*Problem requirements*
Search the data for the string "glutaredoxin", and report each line where it is found.

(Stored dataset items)
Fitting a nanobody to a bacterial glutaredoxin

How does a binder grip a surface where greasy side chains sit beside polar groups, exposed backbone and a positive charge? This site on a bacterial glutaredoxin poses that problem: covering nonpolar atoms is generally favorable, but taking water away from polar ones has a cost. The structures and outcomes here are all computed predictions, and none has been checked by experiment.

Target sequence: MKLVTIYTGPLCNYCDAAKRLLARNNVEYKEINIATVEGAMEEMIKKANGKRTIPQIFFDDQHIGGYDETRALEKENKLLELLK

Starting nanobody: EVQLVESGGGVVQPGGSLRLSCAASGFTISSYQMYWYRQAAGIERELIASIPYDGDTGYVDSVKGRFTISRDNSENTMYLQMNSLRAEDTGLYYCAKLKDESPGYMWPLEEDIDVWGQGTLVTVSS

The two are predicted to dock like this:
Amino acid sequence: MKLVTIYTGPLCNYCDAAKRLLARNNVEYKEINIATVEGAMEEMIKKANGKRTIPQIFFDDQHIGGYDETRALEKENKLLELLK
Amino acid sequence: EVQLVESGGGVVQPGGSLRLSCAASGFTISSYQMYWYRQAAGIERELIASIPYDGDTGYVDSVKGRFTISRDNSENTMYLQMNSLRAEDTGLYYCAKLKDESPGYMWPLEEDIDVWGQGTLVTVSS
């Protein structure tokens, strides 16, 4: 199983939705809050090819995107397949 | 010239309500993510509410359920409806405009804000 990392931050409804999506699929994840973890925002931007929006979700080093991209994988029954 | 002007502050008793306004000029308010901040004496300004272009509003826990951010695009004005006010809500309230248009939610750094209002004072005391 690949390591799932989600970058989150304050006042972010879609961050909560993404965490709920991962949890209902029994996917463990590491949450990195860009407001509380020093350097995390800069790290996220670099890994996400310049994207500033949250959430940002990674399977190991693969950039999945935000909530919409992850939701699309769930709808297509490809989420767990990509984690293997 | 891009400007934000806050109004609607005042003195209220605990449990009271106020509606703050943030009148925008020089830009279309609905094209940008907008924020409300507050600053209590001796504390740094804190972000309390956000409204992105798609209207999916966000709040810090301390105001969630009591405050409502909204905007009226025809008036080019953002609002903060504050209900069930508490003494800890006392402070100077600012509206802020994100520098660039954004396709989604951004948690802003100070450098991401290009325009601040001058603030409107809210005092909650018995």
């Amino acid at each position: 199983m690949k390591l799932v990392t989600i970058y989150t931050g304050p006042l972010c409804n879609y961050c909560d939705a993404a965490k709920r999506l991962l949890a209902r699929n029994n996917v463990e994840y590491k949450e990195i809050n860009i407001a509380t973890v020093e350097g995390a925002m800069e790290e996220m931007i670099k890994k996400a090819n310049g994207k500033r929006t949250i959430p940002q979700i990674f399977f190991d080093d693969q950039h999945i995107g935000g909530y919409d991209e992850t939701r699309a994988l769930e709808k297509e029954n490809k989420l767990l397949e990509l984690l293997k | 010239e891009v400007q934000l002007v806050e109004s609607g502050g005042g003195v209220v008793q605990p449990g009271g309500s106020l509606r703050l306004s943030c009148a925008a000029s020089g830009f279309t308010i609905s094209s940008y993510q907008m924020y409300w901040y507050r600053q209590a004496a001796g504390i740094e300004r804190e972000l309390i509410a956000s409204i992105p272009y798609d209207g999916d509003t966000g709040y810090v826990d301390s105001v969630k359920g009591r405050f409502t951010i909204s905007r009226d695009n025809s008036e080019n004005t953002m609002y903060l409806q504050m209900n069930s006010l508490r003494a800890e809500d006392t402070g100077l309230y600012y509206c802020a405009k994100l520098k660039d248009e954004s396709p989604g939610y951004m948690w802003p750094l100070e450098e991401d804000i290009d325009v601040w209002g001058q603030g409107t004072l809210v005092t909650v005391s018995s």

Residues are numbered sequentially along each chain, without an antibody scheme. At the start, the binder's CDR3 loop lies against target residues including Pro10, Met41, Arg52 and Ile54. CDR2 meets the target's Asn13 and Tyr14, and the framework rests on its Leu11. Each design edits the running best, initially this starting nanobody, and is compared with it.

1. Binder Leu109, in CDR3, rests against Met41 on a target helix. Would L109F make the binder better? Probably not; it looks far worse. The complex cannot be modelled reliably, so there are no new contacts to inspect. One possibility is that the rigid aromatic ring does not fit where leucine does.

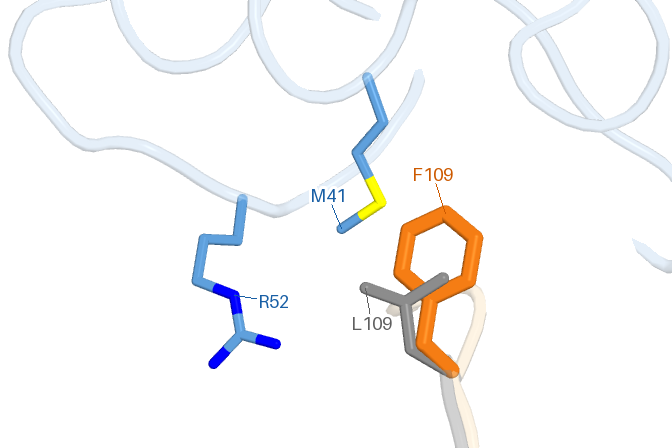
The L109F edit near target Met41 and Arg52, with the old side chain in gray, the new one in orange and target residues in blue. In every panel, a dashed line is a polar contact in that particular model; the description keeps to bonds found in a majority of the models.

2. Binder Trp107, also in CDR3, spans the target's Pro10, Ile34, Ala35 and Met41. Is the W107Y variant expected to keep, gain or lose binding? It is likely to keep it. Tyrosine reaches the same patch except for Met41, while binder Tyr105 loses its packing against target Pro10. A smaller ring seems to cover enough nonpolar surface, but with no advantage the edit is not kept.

*Worked solution*
Fitting a nanobody to a bacterial glutaredoxin
How does a binder grip a surface where greasy side chains sit beside polar groups, exposed backbone and a positive charge? This site on a bacterial glutaredoxin poses that problem: covering nonpolar atoms is generally favorable, but taking water away from polar ones has a cost. The structures and outcomes here are all computed predictions, and none has been checked by experiment.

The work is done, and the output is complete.